Extracted data:
━━━━━━━━━━━━━━━━━━━━━━━━━━━━━━

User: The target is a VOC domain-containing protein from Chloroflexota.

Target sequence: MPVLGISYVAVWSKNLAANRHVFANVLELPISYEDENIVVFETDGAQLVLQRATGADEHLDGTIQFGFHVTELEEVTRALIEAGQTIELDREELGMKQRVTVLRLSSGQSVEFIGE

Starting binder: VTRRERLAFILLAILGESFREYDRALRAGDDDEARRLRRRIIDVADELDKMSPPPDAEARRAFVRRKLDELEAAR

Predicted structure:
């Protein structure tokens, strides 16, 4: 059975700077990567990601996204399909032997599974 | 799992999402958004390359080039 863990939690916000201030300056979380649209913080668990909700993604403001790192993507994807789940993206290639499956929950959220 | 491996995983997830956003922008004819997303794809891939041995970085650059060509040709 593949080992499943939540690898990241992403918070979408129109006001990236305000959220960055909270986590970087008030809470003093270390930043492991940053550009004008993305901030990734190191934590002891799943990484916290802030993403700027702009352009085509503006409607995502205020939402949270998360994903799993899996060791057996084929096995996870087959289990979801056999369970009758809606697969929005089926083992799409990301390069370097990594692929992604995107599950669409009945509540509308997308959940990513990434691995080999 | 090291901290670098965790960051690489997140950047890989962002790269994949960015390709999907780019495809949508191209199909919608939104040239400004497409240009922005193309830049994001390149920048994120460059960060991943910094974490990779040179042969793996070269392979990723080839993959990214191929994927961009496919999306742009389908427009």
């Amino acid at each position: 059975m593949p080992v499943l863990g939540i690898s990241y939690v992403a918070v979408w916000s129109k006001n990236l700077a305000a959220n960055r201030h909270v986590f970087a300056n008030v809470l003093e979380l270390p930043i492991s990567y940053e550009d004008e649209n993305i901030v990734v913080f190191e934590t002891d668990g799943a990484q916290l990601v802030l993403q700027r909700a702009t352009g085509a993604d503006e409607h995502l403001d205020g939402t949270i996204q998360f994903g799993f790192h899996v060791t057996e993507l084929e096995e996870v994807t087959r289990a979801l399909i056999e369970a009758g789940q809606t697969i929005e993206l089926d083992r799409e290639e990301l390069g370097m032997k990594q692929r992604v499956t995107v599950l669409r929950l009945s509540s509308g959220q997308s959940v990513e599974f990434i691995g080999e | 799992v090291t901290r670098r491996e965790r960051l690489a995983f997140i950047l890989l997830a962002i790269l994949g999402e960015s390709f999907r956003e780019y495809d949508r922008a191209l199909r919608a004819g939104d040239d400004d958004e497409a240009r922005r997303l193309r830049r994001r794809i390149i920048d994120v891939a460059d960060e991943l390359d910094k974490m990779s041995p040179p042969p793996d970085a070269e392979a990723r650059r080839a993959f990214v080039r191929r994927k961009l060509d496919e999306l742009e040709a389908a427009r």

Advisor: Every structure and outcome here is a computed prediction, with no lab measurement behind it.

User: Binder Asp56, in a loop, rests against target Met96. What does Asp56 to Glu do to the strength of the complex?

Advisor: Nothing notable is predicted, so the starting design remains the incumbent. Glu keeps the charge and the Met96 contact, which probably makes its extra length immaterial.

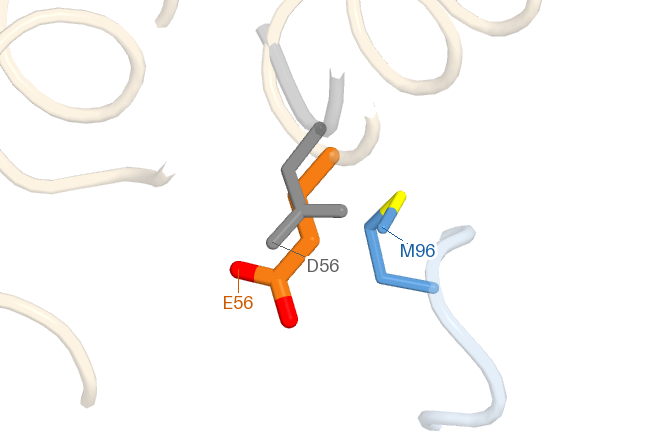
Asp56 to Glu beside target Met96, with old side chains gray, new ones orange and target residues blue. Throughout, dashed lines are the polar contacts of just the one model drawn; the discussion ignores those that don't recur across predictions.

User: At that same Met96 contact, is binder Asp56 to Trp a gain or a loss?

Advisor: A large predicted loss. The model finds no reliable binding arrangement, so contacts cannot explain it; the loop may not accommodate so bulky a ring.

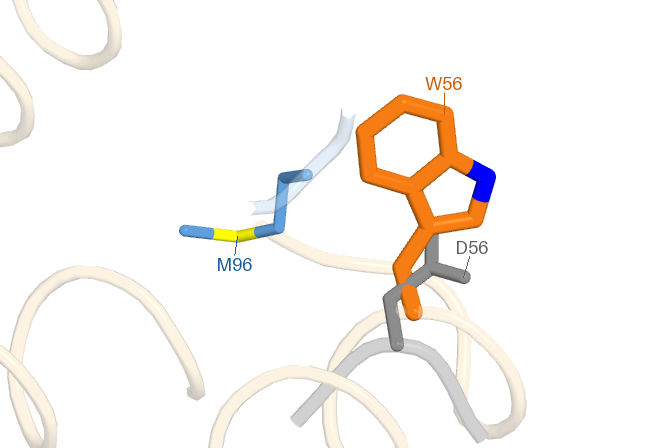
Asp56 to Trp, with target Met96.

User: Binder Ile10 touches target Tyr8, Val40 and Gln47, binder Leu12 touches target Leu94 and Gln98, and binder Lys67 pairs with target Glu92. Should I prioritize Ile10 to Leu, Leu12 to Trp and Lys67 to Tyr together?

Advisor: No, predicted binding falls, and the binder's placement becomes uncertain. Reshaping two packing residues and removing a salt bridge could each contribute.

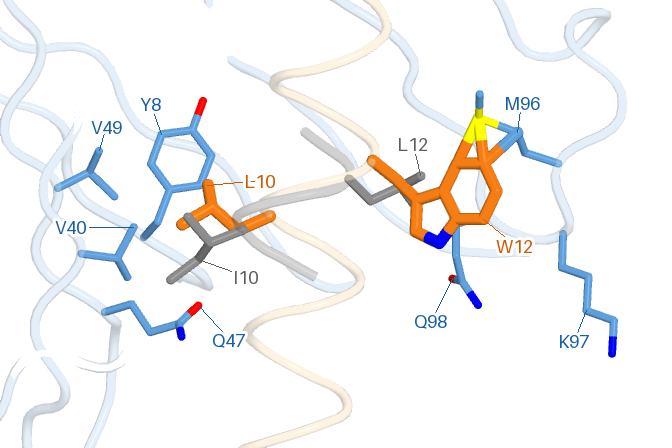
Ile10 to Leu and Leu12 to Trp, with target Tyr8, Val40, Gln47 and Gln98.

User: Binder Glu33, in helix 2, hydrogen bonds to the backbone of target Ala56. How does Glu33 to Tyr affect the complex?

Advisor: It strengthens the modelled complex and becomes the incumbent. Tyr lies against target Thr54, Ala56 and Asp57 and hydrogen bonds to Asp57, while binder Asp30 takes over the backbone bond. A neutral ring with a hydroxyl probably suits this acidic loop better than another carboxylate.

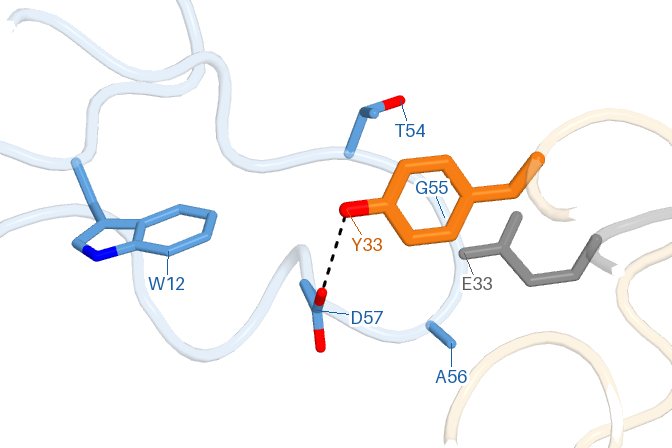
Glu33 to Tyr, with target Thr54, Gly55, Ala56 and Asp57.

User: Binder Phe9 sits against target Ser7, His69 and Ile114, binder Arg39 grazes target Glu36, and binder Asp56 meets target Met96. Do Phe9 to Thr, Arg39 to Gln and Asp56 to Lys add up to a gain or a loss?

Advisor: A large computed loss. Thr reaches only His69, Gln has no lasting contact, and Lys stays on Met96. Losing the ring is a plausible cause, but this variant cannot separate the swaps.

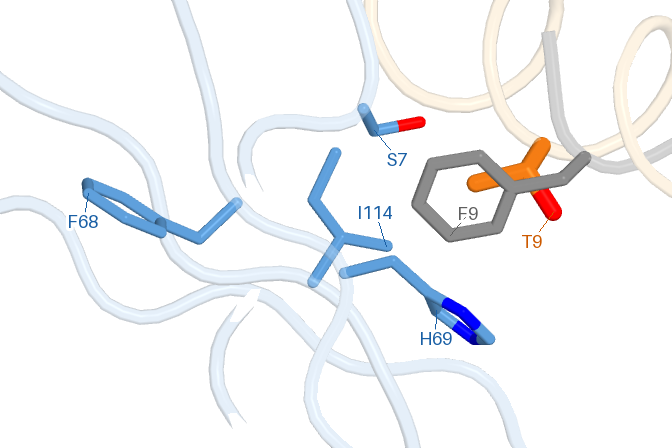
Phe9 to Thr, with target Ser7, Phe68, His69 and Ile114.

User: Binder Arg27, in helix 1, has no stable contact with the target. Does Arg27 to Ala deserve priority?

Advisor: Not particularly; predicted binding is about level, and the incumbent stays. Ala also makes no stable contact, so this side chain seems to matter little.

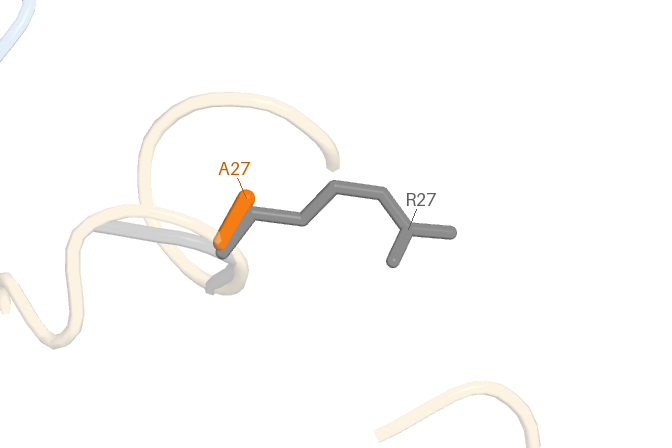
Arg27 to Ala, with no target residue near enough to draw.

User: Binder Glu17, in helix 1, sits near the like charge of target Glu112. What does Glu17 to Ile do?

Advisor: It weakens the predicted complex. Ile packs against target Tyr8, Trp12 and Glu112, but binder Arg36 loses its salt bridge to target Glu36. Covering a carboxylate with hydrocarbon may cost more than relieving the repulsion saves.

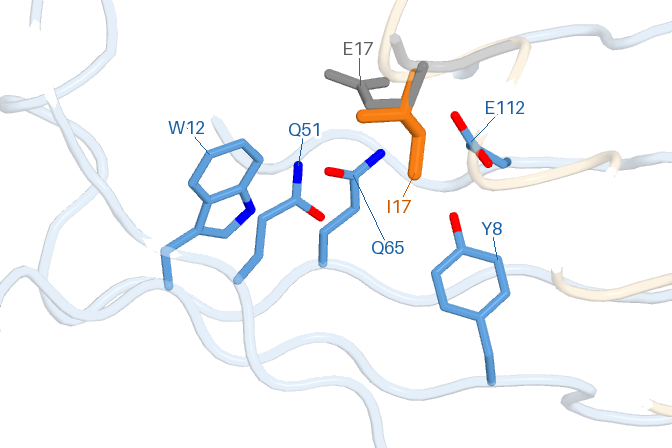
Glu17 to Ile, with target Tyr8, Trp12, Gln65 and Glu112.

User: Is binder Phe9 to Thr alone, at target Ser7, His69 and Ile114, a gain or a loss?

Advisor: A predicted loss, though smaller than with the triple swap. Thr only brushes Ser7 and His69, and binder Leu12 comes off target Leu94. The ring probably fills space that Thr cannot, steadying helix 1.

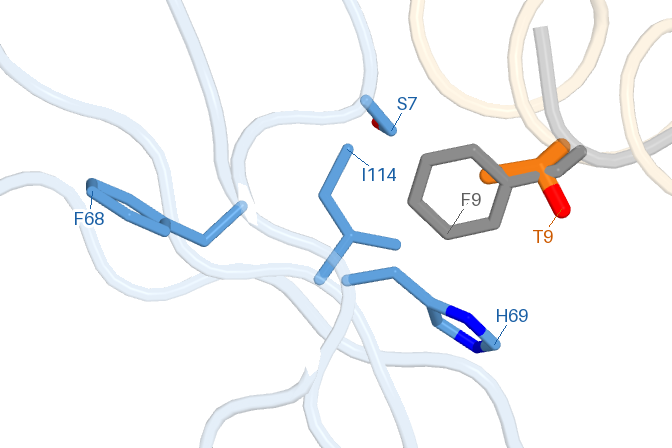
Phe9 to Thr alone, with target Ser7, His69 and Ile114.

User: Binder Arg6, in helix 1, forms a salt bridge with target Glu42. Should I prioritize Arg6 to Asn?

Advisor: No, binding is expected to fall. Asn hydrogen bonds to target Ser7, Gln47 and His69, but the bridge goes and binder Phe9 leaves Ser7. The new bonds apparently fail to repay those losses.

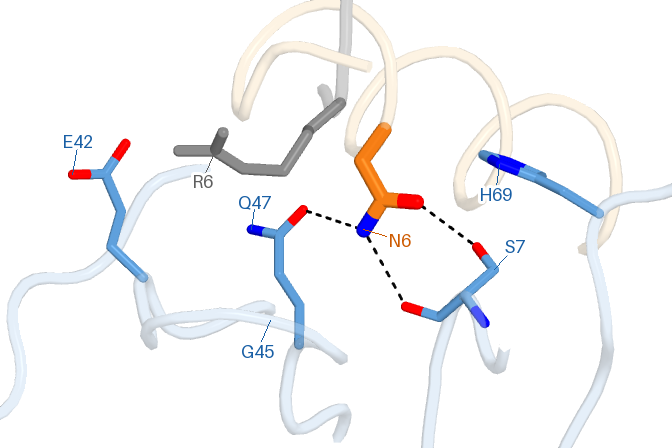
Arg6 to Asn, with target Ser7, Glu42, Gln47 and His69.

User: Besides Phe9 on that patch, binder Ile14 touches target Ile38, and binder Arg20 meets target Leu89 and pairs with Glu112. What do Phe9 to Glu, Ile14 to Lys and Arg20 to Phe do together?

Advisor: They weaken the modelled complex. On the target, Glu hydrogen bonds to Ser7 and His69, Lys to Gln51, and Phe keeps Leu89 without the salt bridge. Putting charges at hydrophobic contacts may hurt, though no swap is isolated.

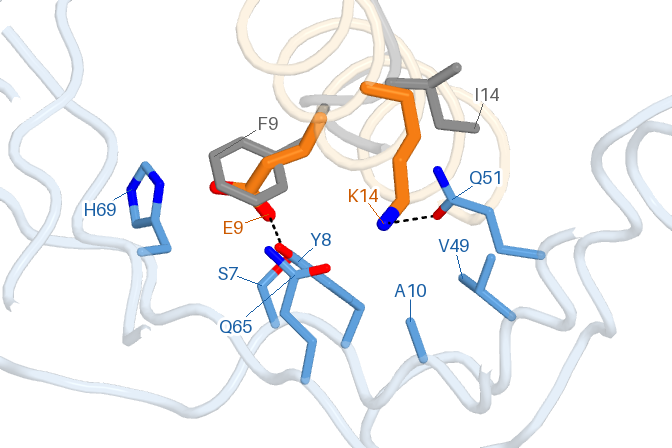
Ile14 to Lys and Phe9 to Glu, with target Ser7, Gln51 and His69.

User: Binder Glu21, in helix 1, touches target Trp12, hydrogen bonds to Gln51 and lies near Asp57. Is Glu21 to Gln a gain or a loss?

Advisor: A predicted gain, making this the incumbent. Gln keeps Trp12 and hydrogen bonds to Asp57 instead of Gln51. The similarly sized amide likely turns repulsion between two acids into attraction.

━━━━━━━━━━━━━━━━━━━━━━━━━━━━━━

What the task asks: Return each line of the records above in which the word "together" occurs.

Response area:
User: Binder Ile10 touches target Tyr8, Val40 and Gln47, binder Leu12 touches target Leu94 and Gln98, and binder Lys67 pairs with target Glu92. Should I prioritize Ile10 to Leu, Leu12 to Trp and Lys67 to Tyr together?
User: Besides Phe9 on that patch, binder Ile14 touches target Ile38, and binder Arg20 meets target Leu89 and pairs with Glu112. What do Phe9 to Glu, Ile14 to Lys and Arg20 to Phe do together?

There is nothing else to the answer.